Task goal: Whenever a line carries the word "synthase", pull it out of the entries.

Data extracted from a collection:

»»

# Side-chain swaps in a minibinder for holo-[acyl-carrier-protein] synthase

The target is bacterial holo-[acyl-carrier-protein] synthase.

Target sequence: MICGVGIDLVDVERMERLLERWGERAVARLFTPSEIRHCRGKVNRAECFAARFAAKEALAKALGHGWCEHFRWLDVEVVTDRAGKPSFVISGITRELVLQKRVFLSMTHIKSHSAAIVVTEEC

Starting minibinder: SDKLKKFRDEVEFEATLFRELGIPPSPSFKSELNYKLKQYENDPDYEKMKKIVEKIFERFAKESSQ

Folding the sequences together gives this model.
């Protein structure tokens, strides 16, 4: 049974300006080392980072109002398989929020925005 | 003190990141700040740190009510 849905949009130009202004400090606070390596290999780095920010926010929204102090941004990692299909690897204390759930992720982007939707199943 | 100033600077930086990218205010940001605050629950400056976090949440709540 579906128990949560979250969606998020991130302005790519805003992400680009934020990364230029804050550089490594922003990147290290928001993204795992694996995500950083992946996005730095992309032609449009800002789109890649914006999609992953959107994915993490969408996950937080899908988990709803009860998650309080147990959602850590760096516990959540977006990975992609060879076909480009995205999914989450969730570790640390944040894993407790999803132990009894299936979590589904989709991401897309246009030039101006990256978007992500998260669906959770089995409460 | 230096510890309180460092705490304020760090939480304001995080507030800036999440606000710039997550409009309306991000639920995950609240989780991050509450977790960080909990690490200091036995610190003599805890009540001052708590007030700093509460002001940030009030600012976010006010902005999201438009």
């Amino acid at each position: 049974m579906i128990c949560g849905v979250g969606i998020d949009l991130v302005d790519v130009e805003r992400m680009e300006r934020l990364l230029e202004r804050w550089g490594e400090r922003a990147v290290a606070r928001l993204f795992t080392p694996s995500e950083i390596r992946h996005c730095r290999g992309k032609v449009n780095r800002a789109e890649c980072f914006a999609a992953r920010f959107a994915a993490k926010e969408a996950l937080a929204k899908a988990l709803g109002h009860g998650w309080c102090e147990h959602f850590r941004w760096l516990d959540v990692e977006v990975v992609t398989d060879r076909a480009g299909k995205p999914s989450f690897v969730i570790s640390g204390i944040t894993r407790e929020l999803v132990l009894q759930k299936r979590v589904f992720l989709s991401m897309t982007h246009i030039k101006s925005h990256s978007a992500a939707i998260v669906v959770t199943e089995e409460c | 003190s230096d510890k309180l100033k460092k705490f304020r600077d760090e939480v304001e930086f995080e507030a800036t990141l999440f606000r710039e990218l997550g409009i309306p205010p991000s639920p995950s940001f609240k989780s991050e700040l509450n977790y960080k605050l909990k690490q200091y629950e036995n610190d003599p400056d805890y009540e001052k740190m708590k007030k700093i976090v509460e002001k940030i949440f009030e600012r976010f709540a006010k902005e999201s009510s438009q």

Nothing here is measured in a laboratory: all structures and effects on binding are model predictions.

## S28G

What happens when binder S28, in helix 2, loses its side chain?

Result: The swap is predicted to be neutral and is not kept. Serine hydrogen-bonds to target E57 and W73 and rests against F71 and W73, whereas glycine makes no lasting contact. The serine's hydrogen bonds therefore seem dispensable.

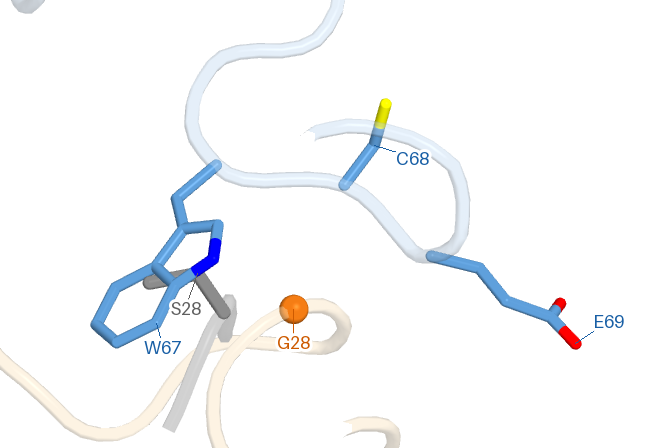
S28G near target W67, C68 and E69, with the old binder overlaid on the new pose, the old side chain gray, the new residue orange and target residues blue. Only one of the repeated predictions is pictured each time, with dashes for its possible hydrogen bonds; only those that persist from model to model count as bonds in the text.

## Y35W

««

Written answer:
# Side-chain swaps in a minibinder for holo-[acyl-carrier-protein] synthase
The target is bacterial holo-[acyl-carrier-protein] synthase.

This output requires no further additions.